Required action:
Among the entries below, find every line that has "chain" and pull it out.
───── Listed entries ─────
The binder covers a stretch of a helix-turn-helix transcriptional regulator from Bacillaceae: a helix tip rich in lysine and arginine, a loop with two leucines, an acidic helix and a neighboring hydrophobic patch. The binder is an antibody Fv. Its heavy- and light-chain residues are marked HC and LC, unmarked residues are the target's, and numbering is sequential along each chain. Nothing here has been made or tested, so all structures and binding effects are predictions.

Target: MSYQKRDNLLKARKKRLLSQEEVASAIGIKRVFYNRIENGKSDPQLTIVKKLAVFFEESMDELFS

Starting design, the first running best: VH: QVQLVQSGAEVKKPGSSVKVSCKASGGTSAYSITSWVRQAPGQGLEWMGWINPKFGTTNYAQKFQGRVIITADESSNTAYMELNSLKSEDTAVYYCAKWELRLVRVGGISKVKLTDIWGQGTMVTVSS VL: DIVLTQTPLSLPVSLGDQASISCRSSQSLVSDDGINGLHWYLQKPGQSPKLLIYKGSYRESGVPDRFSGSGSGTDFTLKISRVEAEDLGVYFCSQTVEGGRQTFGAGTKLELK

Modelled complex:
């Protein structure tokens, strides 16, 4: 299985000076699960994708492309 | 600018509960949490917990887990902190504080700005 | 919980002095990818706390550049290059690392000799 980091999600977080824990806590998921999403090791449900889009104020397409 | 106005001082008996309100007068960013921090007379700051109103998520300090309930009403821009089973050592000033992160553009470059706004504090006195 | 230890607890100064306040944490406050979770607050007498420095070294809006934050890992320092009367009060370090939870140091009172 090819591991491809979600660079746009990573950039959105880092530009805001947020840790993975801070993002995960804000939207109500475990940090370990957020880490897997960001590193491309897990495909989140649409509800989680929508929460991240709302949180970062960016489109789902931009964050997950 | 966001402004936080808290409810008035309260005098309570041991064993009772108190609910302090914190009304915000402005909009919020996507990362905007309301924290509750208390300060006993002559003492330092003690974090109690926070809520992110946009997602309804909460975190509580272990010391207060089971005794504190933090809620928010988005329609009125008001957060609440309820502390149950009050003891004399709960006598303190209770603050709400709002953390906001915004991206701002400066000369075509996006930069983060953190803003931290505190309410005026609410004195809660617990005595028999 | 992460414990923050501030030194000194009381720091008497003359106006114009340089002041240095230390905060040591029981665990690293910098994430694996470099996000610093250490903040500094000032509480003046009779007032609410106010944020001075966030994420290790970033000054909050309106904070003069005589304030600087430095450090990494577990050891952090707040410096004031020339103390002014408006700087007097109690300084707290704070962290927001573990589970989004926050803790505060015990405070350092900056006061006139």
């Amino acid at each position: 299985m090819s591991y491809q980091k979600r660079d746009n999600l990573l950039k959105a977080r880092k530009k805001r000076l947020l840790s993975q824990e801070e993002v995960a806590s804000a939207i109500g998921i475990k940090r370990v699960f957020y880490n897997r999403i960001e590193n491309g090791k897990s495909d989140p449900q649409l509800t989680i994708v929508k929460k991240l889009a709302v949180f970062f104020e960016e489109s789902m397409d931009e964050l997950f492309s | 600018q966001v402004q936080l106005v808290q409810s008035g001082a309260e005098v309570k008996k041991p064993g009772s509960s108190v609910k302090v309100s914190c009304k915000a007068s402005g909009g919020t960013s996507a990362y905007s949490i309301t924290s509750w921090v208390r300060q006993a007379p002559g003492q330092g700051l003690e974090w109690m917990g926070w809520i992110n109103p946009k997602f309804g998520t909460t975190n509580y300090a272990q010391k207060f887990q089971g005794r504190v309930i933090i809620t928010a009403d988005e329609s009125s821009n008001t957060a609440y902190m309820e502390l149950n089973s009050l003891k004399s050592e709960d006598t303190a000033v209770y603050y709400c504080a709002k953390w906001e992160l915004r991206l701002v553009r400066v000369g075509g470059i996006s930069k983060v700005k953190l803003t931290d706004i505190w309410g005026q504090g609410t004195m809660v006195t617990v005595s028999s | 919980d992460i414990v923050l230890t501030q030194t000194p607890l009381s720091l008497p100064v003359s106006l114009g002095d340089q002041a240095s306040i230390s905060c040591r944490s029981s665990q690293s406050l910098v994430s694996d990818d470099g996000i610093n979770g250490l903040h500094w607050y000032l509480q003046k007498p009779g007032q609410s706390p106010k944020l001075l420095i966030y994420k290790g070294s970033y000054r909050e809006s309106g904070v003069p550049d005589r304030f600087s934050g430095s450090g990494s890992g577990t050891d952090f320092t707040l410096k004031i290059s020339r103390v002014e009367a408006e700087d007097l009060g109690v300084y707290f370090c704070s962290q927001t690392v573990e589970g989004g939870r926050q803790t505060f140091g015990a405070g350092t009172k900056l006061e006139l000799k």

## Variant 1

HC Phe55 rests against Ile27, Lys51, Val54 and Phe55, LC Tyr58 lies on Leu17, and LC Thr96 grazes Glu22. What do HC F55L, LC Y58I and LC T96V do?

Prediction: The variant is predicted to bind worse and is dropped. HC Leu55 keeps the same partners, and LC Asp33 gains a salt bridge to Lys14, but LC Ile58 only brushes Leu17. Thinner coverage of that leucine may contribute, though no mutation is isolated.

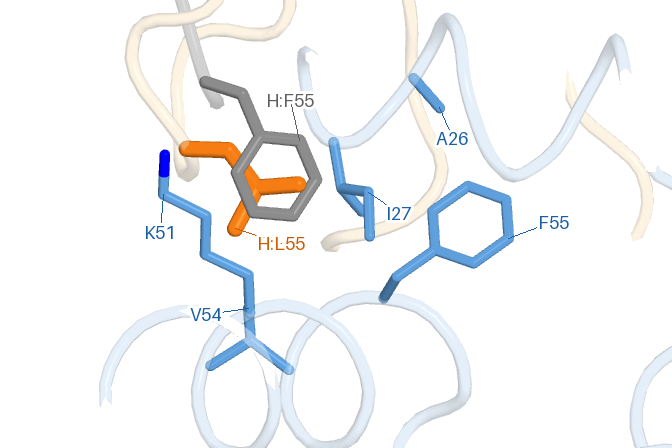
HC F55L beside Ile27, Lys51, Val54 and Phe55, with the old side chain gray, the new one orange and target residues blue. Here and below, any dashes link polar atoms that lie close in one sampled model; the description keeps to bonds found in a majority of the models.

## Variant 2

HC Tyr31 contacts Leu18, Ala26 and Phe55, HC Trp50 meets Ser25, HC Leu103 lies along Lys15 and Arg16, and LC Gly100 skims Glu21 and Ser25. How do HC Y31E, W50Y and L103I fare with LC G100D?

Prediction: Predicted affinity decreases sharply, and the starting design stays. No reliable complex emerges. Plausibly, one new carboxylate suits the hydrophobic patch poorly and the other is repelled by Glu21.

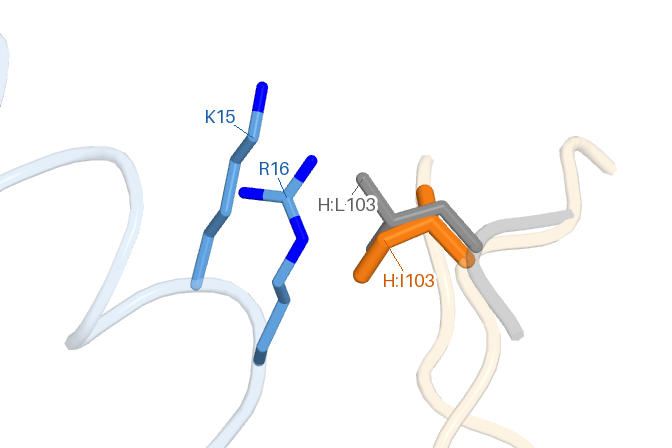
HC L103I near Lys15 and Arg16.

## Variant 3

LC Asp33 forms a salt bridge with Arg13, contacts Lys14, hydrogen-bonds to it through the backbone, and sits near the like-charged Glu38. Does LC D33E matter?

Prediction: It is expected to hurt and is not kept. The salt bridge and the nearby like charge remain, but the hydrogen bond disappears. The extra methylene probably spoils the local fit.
─────
Exercise response:
The binder covers a stretch of a helix-turn-helix transcriptional regulator from Bacillaceae: a helix tip rich in lysine and arginine, a loop with two leucines, an acidic helix and a neighboring hydrophobic patch. The binder is an antibody Fv. Its heavy- and light-chain residues are marked HC and LC, unmarked residues are the target's, and numbering is sequential along each chain. Nothing here has been made or tested, so all structures and binding effects are predictions.
HC F55L beside Ile27, Lys51, Val54 and Phe55, with the old side chain gray, the new one orange and target residues blue. Here and below, any dashes link polar atoms that lie close in one sampled model; the description keeps to bonds found in a majority of the models.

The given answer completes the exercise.